Morningstar DBRS has downgraded Corus Entertainment’s credit rating, placing its senior unsecured notes in the “CCC” category, denoting speculative or junk grade, and a high level of default risk. Its recovery rating was also downgraded to RR5 from RR4 as the global credit rating agency continues to express concerns about the company’s liquidity position.
The agency says those concerns, in part, are based on the higher seasonal working capital required to secure programming for the upcoming season and continued pressure on operating results, reflecting “secular headwinds” or a dampened environment for long-term growth.

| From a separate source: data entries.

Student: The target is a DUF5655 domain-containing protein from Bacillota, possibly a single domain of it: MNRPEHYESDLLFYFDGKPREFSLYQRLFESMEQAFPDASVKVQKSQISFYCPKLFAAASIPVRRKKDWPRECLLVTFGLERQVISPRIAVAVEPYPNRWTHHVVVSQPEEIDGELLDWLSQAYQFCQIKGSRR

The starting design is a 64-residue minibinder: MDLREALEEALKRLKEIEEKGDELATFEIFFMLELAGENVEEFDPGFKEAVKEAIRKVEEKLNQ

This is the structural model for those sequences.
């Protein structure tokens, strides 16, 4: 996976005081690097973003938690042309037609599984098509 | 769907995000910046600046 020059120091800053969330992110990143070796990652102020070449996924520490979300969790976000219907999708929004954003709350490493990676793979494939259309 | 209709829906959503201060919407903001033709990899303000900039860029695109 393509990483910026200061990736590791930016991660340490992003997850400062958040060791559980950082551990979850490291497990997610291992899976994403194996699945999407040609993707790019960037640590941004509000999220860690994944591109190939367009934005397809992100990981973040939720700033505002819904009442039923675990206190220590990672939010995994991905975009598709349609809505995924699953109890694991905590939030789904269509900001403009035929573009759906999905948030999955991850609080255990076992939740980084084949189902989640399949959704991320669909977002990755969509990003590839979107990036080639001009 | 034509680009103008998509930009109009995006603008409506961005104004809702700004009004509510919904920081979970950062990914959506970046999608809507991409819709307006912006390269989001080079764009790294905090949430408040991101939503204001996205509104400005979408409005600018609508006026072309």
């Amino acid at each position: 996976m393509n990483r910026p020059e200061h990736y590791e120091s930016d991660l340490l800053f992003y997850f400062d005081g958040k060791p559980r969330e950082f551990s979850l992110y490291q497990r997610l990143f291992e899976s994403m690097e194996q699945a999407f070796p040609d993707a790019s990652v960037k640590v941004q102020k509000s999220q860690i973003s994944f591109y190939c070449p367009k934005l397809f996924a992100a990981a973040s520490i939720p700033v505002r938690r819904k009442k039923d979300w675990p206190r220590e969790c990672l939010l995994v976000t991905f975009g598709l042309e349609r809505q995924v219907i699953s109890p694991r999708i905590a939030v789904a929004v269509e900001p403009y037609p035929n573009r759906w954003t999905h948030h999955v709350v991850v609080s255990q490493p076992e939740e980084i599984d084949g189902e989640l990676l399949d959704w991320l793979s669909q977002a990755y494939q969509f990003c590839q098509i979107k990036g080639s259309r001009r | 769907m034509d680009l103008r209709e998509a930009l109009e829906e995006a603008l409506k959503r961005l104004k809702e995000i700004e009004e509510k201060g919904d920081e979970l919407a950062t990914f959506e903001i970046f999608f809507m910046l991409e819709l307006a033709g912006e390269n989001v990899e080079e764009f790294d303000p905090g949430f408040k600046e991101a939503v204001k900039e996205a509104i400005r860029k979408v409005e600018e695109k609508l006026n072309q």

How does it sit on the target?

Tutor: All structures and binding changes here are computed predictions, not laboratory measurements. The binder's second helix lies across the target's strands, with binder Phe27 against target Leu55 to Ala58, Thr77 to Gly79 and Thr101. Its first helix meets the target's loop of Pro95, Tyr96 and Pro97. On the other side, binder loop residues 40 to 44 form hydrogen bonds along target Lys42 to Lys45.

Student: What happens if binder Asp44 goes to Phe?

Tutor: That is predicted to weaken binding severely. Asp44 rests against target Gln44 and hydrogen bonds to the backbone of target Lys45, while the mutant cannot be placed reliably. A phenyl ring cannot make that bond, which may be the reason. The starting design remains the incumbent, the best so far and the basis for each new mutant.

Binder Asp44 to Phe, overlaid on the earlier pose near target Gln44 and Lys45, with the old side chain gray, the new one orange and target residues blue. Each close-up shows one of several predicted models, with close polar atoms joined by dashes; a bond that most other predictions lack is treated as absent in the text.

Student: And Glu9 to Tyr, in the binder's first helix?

Corus announced earlier this month, it had amended its credit agreement in the face of more than $1 billion in outstanding debt, securing a 4.75 debt to cash flow ratio extension with its bank group, led by RBC Capital Markets and TD Securities. The extension buys the company some breathing room until mid-October. Morningstar DBRS has maintained Corus’ “Under Review with Negative Implications” status, pending the company’s ability to negotiate a more permanent secured credit agreement, and the ongoing possibility of a debt-restructuring event over the next year.
As of the company’s third quarter, ended May 31, Corus had $67 million in cash available on its balance sheet and approximately $30 million available under its secured credit facility. Morningstar DBRS is predicting Q4 cash flow to be modestly negative, reflecting continued weakness in operating results and incremental payments related to cost-cutting.
With an estimated $30 million available through the secured revolving credit facility to mid-October, Morningstar DBRS believes that “relatively modest level of liquidity may impinge on the company’s ability to invest in new programming in the seasonally heavy first fiscal quarter of 2025.”
“In addition, the loss of several Warner Bros. Discovery, Inc. specialty channel brands, including HGTV and the Food Network, is expected to create additional uncertainty around Corus’ programming supply. Morningstar DBRS believes securing new lifestyle content to add to the existing Canadian content may place added pressure on Q1 F2025 cash flow as these re-banded channels are expected to launch on January 1, 2025,” the agency stated, while acknowledging Corus’ efforts to mitigate revenue declines with cost-cutting initiatives, including a 25% workforce reduction from 2023.
“Additionally, as a result of station rationalization, the company is looking to sell surplus real estate in several urban centres across Canada, however, the closing dates and ultimate values of these transactions are uncertain and likely counted in months not weeks,” the agency said.